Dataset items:
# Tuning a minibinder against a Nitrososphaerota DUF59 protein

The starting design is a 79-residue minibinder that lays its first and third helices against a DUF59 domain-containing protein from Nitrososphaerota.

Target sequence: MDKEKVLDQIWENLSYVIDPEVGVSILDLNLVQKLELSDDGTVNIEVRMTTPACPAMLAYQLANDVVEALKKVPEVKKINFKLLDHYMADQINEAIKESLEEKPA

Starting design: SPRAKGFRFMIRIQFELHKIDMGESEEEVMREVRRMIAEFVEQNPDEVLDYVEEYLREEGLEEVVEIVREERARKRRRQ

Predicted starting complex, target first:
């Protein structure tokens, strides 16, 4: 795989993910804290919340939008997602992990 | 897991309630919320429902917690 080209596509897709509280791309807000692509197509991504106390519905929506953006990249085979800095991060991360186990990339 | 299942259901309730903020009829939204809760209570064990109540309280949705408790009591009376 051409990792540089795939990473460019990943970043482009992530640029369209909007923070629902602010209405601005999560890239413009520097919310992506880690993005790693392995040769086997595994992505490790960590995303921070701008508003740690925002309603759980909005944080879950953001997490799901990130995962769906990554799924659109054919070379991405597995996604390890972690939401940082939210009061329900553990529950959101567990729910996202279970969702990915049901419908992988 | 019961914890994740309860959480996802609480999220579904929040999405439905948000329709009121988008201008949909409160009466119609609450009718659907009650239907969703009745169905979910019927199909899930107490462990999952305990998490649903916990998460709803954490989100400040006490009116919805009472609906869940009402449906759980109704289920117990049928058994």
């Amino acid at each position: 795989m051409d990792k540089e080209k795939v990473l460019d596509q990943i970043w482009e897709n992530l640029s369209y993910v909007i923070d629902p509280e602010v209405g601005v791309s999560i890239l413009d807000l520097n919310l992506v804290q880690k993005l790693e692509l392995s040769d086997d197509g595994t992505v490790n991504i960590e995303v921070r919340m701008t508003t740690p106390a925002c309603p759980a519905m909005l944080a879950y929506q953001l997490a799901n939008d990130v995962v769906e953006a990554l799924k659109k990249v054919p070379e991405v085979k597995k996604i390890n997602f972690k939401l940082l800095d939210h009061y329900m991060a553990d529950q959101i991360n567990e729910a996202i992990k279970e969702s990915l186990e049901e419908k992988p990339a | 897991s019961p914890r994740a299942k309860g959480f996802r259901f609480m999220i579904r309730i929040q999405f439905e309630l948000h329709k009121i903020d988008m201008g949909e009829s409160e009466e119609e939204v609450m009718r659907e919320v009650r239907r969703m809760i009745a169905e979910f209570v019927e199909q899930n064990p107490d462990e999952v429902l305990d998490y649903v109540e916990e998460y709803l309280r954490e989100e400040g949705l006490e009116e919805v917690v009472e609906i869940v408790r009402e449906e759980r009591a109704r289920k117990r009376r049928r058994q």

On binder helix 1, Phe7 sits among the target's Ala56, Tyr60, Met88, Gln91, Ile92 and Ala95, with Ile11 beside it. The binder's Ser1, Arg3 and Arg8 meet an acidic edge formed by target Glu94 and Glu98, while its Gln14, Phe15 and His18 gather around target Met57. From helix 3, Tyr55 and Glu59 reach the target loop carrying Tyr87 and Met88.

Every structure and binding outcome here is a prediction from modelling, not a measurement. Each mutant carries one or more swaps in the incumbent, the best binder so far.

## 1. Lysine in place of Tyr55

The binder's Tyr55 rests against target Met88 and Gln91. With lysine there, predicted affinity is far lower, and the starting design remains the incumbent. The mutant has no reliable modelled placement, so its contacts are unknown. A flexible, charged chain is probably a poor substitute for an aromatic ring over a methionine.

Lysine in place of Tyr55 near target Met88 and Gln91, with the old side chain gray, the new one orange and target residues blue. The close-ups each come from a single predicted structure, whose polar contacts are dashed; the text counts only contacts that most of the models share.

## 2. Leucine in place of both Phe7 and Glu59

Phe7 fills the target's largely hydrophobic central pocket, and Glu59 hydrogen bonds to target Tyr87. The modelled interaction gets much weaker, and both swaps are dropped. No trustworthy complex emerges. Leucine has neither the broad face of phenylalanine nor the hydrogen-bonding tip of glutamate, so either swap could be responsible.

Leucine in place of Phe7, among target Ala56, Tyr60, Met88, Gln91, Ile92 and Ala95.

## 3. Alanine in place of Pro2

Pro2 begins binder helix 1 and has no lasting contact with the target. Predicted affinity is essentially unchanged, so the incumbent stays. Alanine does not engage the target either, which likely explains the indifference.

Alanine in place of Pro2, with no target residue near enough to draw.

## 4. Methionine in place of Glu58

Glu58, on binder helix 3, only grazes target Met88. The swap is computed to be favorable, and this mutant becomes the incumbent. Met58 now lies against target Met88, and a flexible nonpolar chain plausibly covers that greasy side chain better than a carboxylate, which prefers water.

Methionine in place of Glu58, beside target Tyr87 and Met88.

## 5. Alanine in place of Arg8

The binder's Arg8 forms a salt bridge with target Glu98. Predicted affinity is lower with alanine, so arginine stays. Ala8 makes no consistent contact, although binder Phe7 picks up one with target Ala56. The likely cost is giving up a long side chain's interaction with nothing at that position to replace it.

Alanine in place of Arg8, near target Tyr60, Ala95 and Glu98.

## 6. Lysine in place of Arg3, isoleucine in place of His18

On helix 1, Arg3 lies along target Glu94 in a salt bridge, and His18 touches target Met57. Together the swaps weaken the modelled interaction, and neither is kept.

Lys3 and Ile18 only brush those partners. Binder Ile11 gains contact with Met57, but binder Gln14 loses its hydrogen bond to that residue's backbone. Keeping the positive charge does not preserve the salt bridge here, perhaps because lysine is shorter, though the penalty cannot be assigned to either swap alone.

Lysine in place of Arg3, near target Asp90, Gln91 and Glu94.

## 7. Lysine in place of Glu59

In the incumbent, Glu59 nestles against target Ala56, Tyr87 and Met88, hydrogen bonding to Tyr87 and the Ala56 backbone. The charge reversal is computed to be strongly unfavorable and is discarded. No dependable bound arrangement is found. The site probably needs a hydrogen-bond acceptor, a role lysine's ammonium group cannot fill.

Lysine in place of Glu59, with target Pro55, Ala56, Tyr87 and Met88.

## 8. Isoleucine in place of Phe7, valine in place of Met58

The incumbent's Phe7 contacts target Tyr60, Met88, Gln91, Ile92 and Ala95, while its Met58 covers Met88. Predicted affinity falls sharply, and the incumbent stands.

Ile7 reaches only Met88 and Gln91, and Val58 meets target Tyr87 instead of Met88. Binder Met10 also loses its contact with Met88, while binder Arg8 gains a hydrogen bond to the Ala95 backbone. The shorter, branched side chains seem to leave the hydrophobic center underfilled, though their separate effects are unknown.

▶ **Task to carry out**: Please find the lines in the data that contain the word "affinity" and copy them.

▶ **Exercise answer**:
The binder's Tyr55 rests against target Met88 and Gln91. With lysine there, predicted affinity is far lower, and the starting design remains the incumbent. The mutant has no reliable modelled placement, so its contacts are unknown. A flexible, charged chain is probably a poor substitute for an aromatic ring over a methionine.
Pro2 begins binder helix 1 and has no lasting contact with the target. Predicted affinity is essentially unchanged, so the incumbent stays. Alanine does not engage the target either, which likely explains the indifference.
The binder's Arg8 forms a salt bridge with target Glu98. Predicted affinity is lower with alanine, so arginine stays. Ala8 makes no consistent contact, although binder Phe7 picks up one with target Ala56. The likely cost is giving up a long side chain's interaction with nothing at that position to replace it.
The incumbent's Phe7 contacts target Tyr60, Met88, Gln91, Ile92 and Ala95, while its Met58 covers Met88. Predicted affinity falls sharply, and the incumbent stands.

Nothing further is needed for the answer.